Isu lain terkait regulasi adalah masalah struktur organisasi, fungsi, dan kewenangan lembaga zakat, mulai dari tingkat nasional hingga tingkat kecamatan. Harus ada pembagian yang jelas antara lembaga zakat di semua tingkatan, termasuk model pengembangan lembaga zakat ke depan, apakah BAZ dan LAZ dileburkan jadi satu, atau dibuat seperti model sektor moneter, di mana ada lembaga zakat sentral laiknya Bank Indonesia, dan BAZ-LAZ yang berperan laiknya bank pemerintah dan bank swasta.
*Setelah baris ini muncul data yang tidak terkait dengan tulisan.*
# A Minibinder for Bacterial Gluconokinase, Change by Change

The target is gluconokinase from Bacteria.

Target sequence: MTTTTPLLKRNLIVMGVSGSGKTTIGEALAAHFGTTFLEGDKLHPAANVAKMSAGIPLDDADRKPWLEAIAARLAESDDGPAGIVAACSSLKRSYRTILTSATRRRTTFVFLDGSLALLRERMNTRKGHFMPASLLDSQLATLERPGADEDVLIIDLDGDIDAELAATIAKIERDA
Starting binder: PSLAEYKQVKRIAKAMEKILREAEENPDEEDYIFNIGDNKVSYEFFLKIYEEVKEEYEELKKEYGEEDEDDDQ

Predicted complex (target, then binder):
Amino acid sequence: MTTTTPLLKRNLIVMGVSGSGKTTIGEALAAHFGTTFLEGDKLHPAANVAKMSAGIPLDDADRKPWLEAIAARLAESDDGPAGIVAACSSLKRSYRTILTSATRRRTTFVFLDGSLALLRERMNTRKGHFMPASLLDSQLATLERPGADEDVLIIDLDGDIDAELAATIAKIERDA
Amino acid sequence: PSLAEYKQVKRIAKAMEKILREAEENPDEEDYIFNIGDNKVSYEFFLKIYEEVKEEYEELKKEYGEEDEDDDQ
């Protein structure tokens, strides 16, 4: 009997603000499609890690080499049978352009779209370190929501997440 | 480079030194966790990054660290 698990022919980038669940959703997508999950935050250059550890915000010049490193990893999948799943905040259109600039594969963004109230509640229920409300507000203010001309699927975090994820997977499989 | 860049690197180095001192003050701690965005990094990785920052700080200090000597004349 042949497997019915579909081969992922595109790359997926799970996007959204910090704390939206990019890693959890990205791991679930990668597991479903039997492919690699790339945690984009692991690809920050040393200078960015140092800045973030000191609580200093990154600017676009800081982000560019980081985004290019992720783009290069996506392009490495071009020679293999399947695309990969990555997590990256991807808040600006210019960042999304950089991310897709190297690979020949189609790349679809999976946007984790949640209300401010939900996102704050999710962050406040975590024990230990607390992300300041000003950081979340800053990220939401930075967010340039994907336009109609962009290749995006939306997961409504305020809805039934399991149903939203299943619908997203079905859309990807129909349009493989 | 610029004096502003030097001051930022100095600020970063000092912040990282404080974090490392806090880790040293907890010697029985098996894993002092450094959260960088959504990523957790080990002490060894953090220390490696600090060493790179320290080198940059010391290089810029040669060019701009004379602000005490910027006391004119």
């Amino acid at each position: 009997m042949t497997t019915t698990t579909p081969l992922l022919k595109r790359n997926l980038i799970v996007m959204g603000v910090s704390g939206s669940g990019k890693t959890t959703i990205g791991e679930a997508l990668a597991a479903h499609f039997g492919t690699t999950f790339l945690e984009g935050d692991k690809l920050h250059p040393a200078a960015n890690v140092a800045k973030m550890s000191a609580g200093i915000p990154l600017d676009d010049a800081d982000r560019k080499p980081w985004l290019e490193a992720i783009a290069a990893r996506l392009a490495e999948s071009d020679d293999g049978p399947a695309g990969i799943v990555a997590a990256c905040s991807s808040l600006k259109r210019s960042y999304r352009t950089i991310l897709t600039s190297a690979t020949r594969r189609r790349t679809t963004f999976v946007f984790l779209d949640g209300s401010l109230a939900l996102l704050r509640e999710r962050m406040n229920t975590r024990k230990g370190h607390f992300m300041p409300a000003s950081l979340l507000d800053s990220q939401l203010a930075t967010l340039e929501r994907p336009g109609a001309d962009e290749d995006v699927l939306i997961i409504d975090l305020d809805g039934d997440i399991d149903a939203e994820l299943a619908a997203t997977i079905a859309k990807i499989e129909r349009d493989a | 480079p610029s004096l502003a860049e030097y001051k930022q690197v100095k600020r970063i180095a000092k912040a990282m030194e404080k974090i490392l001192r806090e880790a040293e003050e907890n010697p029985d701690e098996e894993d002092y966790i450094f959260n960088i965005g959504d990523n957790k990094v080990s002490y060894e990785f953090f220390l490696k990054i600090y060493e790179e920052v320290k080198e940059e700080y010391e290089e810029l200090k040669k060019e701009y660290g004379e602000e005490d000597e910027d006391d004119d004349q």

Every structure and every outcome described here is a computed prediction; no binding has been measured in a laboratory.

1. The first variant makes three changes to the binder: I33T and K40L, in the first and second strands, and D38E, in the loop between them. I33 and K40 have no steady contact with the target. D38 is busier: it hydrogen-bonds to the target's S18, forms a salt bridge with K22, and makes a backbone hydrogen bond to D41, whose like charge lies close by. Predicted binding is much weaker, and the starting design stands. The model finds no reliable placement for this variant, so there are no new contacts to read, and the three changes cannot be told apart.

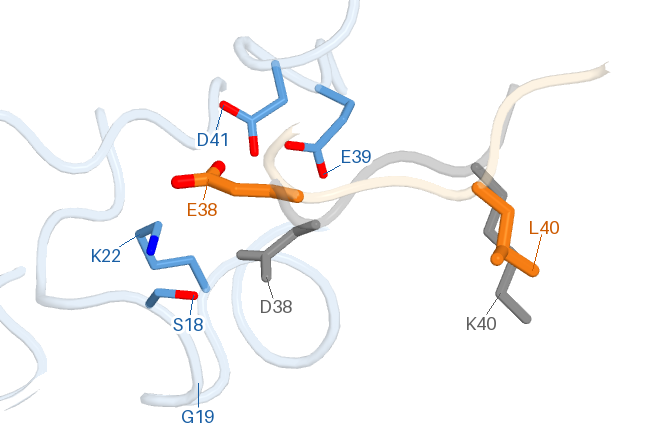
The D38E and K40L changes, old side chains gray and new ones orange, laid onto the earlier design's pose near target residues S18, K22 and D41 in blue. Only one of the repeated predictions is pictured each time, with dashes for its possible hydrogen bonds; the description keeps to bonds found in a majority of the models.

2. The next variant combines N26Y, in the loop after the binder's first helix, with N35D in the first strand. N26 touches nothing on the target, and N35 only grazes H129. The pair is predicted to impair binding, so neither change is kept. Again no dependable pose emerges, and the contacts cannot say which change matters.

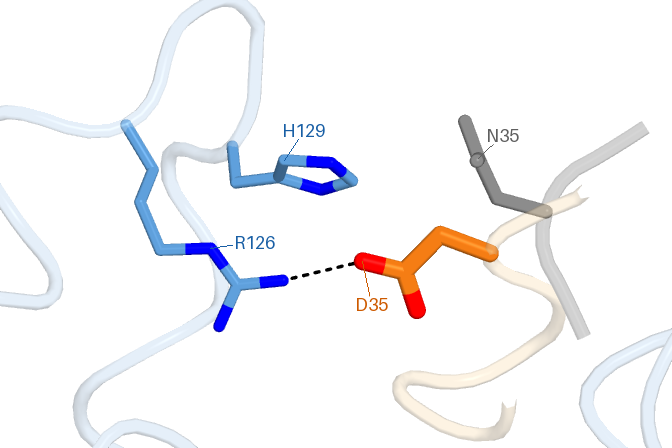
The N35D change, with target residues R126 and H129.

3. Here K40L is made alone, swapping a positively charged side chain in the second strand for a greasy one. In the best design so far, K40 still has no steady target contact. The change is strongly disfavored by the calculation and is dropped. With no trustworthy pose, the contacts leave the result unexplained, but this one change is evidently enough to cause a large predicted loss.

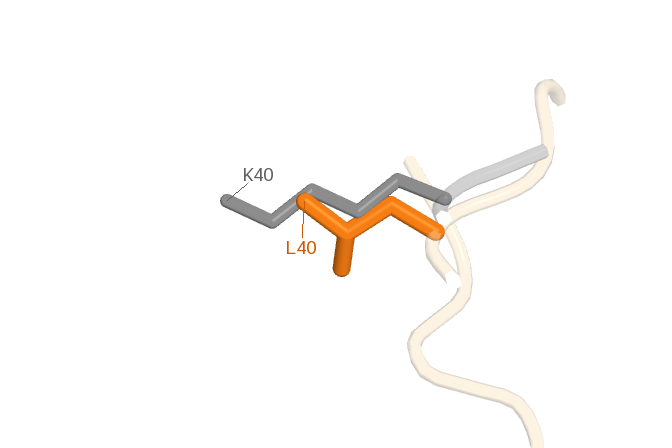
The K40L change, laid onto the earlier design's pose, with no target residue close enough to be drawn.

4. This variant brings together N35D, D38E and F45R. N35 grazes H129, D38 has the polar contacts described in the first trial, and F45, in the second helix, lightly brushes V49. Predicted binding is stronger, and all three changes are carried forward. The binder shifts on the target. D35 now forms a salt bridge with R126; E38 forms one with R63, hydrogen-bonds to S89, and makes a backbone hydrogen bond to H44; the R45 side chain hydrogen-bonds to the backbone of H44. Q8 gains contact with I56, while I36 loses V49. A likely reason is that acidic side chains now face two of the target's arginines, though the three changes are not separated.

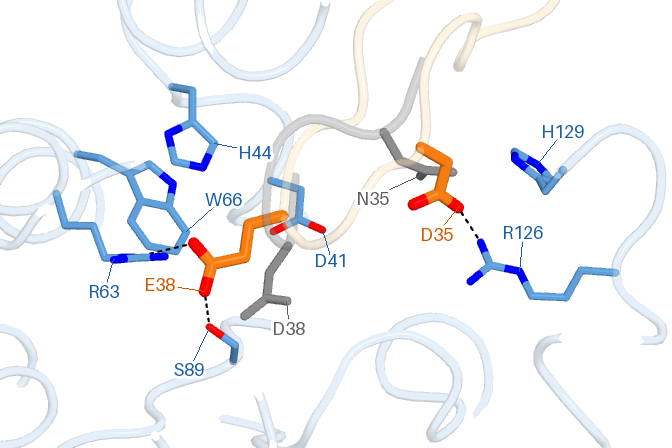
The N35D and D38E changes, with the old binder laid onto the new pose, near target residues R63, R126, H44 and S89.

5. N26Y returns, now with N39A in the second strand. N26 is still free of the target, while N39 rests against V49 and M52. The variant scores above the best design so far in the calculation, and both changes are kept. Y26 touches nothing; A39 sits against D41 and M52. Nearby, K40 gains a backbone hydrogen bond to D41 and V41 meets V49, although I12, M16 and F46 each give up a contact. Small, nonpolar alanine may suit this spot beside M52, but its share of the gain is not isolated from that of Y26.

Selanjutnya adalah kebijakan zakat pengurang pajak. Ini adalah kebijakan yang diharapkan dapat mendongkrak penghimpunan zakat sehingga memberikan peluang yang lebih besar kepada instrumen zakat untuk mengurangi kemiskinan dan kesenjangan pendapatan. Riset Patmawati (2006) menunjukkan bahwa dengan adanya distribusi zakat, kelompok 40 persen masyarakat terbawah di negara bagian Selangor Malaysia, mampu menikmati kue total pendapatan yang lebih besar, dari 8,62 persen menjadi 10,62 persen. Sedangkan kelompok 20 persen masyarakat teratas mengalami penurunan share dari 54,5 persen menjadi 49,8 persen. Kesenjangan di antara kedua kelompok tersebut dapat dikurangi melalui pemanfaatan zakat. Sedangkan, angka kemiskinan dapat dikurangi 15 persen.
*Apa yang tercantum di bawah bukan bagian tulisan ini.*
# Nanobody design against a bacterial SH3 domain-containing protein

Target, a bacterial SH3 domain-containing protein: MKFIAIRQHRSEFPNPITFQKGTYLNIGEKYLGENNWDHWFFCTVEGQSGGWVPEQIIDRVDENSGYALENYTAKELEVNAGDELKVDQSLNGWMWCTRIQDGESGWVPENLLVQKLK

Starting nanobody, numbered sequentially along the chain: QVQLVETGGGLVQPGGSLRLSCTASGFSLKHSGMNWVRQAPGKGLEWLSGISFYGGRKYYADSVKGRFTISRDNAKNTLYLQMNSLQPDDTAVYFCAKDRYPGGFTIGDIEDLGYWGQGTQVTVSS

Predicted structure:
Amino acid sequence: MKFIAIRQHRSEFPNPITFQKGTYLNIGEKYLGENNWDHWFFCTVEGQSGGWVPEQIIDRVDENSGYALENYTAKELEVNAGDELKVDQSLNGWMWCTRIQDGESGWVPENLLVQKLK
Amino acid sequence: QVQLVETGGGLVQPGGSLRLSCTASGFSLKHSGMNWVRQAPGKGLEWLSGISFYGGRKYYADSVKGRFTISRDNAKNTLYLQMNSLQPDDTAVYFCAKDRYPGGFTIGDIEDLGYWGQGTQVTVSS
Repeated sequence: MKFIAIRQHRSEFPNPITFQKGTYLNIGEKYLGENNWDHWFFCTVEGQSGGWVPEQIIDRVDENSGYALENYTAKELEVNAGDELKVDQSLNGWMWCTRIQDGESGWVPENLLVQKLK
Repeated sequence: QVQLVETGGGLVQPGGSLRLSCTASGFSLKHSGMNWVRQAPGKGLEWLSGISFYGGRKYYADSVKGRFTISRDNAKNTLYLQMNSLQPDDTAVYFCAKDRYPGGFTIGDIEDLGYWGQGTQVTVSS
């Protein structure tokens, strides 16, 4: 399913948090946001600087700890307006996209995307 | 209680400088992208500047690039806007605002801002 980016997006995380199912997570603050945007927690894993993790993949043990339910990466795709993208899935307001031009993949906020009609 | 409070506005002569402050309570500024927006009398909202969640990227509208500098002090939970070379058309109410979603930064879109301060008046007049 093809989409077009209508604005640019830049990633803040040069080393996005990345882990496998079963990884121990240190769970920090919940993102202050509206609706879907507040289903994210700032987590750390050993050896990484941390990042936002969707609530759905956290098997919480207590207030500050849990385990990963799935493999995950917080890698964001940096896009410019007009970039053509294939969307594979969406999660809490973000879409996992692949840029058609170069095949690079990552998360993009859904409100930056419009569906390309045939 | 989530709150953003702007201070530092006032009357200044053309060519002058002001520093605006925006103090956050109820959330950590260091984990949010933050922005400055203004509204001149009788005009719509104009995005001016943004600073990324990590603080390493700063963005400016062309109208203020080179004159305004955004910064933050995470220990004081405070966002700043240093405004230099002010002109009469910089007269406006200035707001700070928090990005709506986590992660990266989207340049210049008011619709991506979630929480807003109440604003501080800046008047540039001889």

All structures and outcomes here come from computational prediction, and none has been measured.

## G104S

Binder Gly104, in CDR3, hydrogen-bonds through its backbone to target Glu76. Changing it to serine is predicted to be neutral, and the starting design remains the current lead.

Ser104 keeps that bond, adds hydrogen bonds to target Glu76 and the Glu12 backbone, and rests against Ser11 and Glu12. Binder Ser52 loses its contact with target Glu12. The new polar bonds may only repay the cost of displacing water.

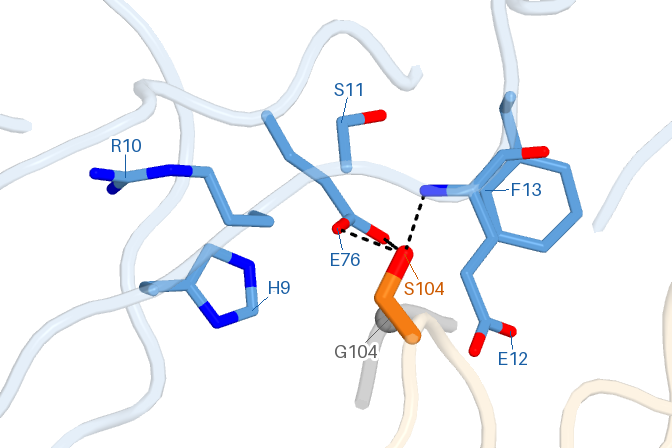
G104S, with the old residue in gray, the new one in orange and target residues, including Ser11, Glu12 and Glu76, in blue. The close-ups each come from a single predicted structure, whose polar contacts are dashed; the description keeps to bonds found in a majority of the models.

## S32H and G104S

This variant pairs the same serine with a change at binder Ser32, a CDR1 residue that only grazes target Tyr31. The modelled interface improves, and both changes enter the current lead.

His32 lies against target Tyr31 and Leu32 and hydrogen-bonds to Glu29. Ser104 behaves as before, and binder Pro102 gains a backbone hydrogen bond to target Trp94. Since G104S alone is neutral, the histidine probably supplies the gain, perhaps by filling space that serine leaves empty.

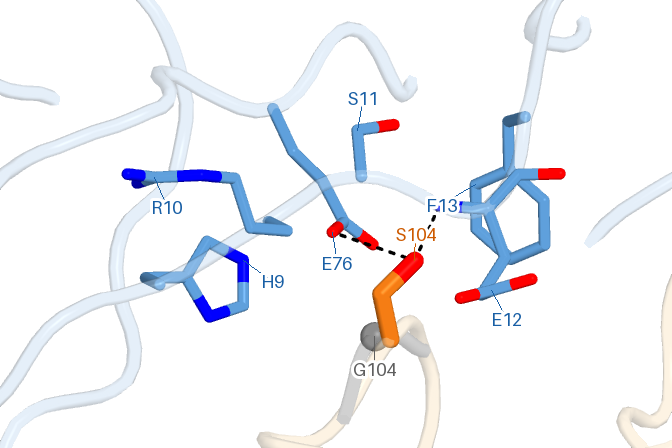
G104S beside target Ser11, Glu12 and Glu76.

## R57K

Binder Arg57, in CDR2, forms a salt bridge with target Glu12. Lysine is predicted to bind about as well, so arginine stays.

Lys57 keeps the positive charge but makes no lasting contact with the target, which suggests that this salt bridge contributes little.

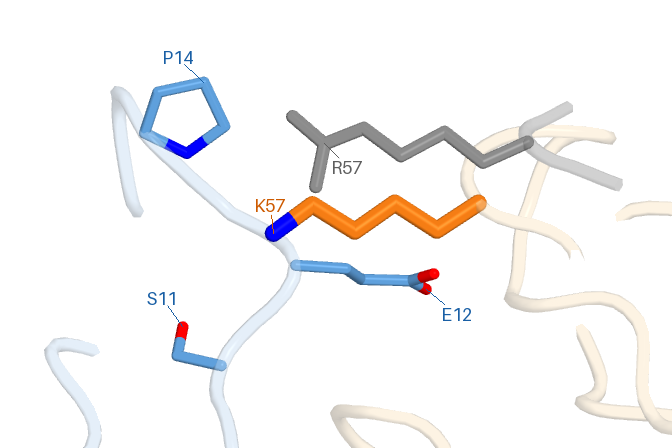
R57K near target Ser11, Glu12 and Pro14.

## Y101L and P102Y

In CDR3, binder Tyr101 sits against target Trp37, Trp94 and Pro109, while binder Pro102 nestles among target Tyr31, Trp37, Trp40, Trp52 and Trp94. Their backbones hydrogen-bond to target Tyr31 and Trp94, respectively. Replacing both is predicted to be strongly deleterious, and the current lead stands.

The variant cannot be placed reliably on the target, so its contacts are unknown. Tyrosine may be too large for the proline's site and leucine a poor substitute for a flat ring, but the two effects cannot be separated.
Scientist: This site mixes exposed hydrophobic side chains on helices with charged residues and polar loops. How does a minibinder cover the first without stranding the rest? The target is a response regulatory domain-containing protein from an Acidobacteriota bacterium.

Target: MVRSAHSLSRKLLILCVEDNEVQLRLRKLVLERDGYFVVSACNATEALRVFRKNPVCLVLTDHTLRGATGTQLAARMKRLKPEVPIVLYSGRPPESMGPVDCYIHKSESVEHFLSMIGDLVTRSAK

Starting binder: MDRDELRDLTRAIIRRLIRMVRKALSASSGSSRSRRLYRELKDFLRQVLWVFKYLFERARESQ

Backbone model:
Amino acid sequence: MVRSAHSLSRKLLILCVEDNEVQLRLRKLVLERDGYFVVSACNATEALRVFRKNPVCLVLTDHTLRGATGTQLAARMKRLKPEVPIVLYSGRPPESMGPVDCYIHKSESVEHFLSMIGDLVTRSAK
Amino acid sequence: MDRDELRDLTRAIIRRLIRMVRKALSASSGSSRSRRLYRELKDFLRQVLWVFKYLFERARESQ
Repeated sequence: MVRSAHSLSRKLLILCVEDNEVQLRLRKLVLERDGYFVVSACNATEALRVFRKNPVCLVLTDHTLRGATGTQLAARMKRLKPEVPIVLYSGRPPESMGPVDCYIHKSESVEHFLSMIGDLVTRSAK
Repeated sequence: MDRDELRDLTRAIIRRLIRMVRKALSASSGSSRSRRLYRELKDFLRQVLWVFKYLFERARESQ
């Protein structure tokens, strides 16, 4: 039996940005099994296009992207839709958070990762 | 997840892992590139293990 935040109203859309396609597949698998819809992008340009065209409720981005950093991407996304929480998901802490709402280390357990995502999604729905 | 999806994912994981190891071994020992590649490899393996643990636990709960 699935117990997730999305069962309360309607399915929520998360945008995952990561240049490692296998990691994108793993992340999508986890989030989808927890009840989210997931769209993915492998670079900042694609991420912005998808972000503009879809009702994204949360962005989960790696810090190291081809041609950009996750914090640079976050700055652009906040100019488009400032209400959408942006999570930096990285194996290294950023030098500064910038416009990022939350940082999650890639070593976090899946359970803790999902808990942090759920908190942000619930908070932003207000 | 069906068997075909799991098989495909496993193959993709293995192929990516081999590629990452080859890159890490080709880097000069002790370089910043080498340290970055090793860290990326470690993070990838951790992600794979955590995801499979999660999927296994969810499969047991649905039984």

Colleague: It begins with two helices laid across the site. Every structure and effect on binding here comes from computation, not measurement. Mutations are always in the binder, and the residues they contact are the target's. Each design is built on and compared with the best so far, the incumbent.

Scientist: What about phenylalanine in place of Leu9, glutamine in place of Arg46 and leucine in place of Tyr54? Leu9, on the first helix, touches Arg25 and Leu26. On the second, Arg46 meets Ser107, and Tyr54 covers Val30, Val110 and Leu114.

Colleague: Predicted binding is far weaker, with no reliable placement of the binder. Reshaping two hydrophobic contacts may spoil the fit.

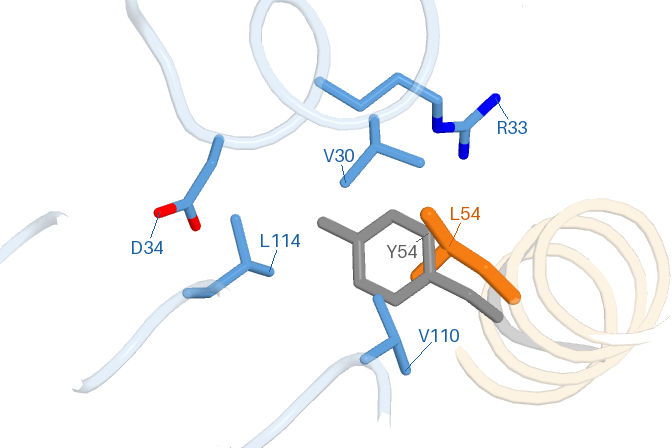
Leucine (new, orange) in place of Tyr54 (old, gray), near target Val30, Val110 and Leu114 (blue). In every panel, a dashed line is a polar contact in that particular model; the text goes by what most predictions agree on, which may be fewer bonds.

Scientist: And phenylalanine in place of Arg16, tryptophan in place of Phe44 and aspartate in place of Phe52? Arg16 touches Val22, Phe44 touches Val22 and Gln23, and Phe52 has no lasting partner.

Karena itu, penulis melihat bahwa integrasi zakat dalam kebijakan fiskal nasional merupakan kebutuhan yang tidak dapat ditawar-tawar lagi. Amandemen UU 38/1999 adalah langkah awal proses integrasi ini. Di samping itu, juga diperlukan sejumlah terobosan kreatif terkait kebijakan zakat. Sebagai contoh, ketentuan bebas fiskal tidak hanya diterapkan kepada mereka yang memiliki NPWP, namun kepada warga negara yang memiliki NPWZ (Nomor Pokok Wajib Zakat). Artinya, jika seorang muslim tidak memiliki NPWP dan NPWZ, ia diharuskan membayar fiskal.
Kemudian selanjutnya, yang juga sangat menentukan masa depan zakat adalah SDM zakat itu sendiri. Upaya menghasilkan SDM zakat yang berkualitas melalui sistem dan institusi pendidikan yang terintegrasi dengan baik, harus menjadi prioritas agenda zakat nasional ke depan. Keberadaan perguruan tinggi yang membuka departemen atau konsentrasi ekonomi syariah harus terus-menerus didorong. Insya Allah, jika kesemua agenda ini dapat dilaksanakan, masa depan zakat Indonesia akan menjadi lebih baik. Wallahu'alam.